Mary Jo Foley of ZDNet.com has details on the book giant’s response to Microsoft’s complaint, including Barnes & Noble’s allegations that Microsoft and Nokia are in cahoots on patents in a way that may violate antitrust laws. Here’s the B&N filing via Groklaw: PDF, 50 pages.

Among the statements by Barnes & Noble are details of meetings between the companies …

At the meeting, Microsoft alleged that the Nook infringed six patents purportedly owned by Microsoft. Microsoft had prepared claim charts purportedly detailing the alleged infringement but insisted that it would only share the detailed claim charts if Barnes & Noble agreed to sign a non-disclosure agreement (“NDA”) that would cover the claim charts as well as all other aspects of the parties’ discussions. Noting that the patents were public and that the infringement allegations pertained to Barnes & Noble’s public product, Barnes & Noble refused to sign an NDA.
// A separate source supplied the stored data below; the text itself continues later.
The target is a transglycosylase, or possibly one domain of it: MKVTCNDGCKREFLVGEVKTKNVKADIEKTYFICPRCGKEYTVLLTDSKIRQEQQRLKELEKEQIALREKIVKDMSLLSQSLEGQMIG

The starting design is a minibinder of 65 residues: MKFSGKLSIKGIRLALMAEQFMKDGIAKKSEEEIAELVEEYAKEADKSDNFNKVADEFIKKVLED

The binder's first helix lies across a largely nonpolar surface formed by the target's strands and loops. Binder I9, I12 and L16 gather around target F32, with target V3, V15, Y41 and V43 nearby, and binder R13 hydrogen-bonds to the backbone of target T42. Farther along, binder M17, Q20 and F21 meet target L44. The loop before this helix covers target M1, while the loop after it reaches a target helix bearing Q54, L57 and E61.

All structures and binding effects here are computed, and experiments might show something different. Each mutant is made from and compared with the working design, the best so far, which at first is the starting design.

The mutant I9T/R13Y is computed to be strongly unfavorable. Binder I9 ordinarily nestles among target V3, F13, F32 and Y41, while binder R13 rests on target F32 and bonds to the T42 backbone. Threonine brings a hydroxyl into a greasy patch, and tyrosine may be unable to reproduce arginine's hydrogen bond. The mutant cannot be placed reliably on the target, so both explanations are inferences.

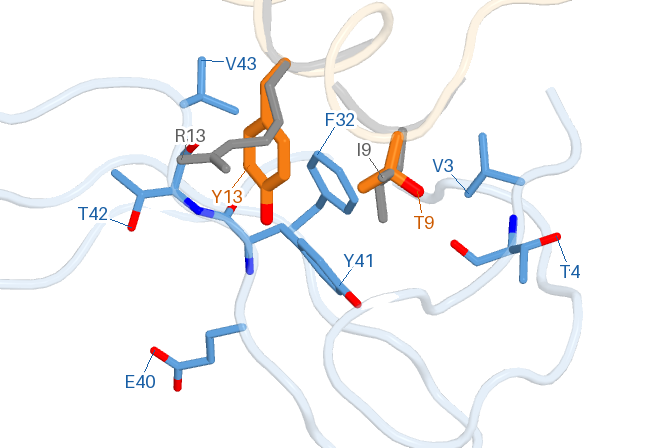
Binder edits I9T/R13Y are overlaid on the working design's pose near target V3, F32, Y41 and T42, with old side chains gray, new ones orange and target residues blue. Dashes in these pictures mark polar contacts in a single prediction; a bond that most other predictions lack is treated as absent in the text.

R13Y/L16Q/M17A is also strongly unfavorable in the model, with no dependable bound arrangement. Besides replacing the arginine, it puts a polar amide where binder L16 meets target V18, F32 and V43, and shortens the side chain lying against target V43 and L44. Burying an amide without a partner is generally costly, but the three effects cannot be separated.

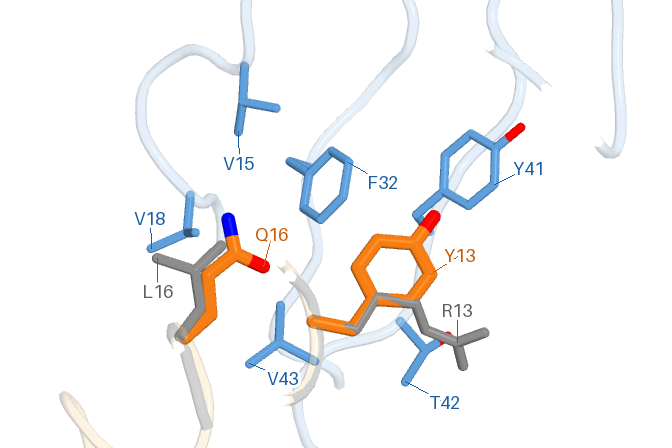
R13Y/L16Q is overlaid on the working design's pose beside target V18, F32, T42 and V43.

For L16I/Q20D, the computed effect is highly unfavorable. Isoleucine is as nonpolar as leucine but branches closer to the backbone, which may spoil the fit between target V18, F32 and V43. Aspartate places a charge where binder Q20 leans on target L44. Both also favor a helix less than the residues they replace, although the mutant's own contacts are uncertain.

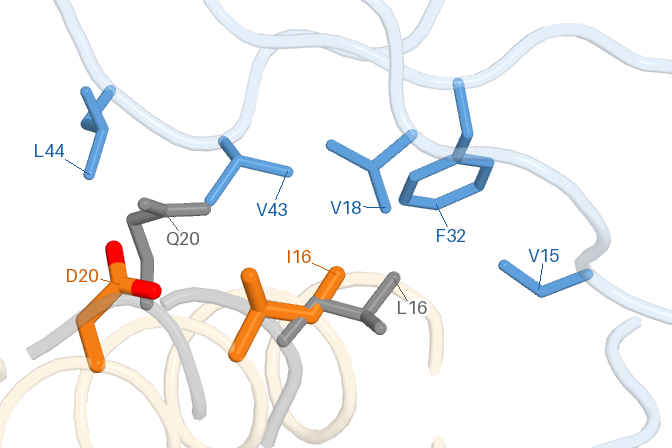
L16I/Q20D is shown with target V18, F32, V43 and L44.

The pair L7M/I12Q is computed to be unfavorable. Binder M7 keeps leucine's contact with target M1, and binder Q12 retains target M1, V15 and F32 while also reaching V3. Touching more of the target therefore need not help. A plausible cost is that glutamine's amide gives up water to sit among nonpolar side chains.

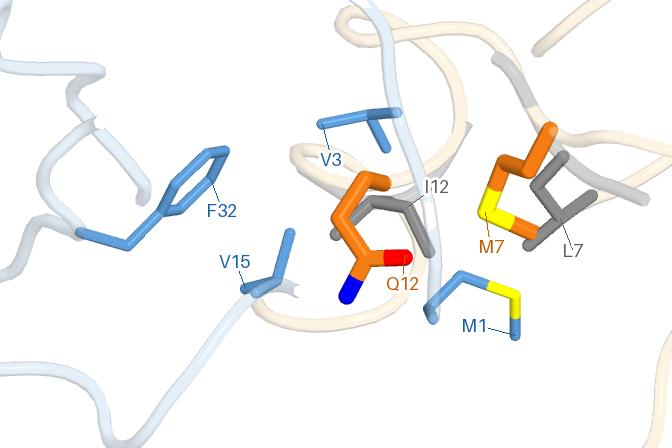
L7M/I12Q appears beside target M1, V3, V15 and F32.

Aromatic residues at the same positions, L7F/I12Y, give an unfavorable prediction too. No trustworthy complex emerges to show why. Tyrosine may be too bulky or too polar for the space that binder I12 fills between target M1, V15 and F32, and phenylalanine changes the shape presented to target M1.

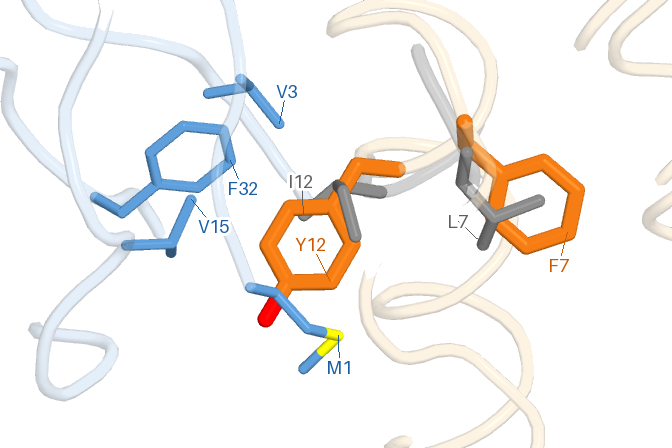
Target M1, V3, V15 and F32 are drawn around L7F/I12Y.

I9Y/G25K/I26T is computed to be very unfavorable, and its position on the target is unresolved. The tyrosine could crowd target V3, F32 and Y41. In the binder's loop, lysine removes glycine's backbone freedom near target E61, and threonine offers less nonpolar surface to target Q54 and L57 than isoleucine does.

Insisting that an NDA was necessary, Microsoft discussed the alleged infringement on a high level basis only. Microsoft nevertheless maintained that it possessed patents sufficient to dominate and entirely preclude the use of the Android Operating System by the Nook. Microsoft demanded an exorbitant royalty (on a per device basis) for a license to its patent portfolio for the Nook  device and at the end of the meeting Microsoft stated that it would demand an even higher per device royalty for any device that acted “more like a computer” as opposed to an eReader. …

After sending the proposed license agreement, Microsoft confirmed the shockingly high licensing fees Microsoft was demanding, reiterating its exorbitant per device royalty for Nook, and for the first time demanding a royalty for Nook Color which was more than double the per device royalty Microsoft was demanding for Nook. On information and belief, the license fees demanded by Microsoft are higher than what Microsoft charges for a license to its entire operating system designed for mobile devices, Windows Phone 7.

We’ve asked Microsoft for comment and we’ll update this post depending on the response.

Update: Here is Microsoft’s statement: “Our lawsuits against Barnes & Noble, Foxconn and Inventec [the Nook’s manufacturers] are founded upon their actions, and the issue is their infringement of our intellectual property rights. In seeking to protect our intellectual property, we are doing what any other company in our situation would do.”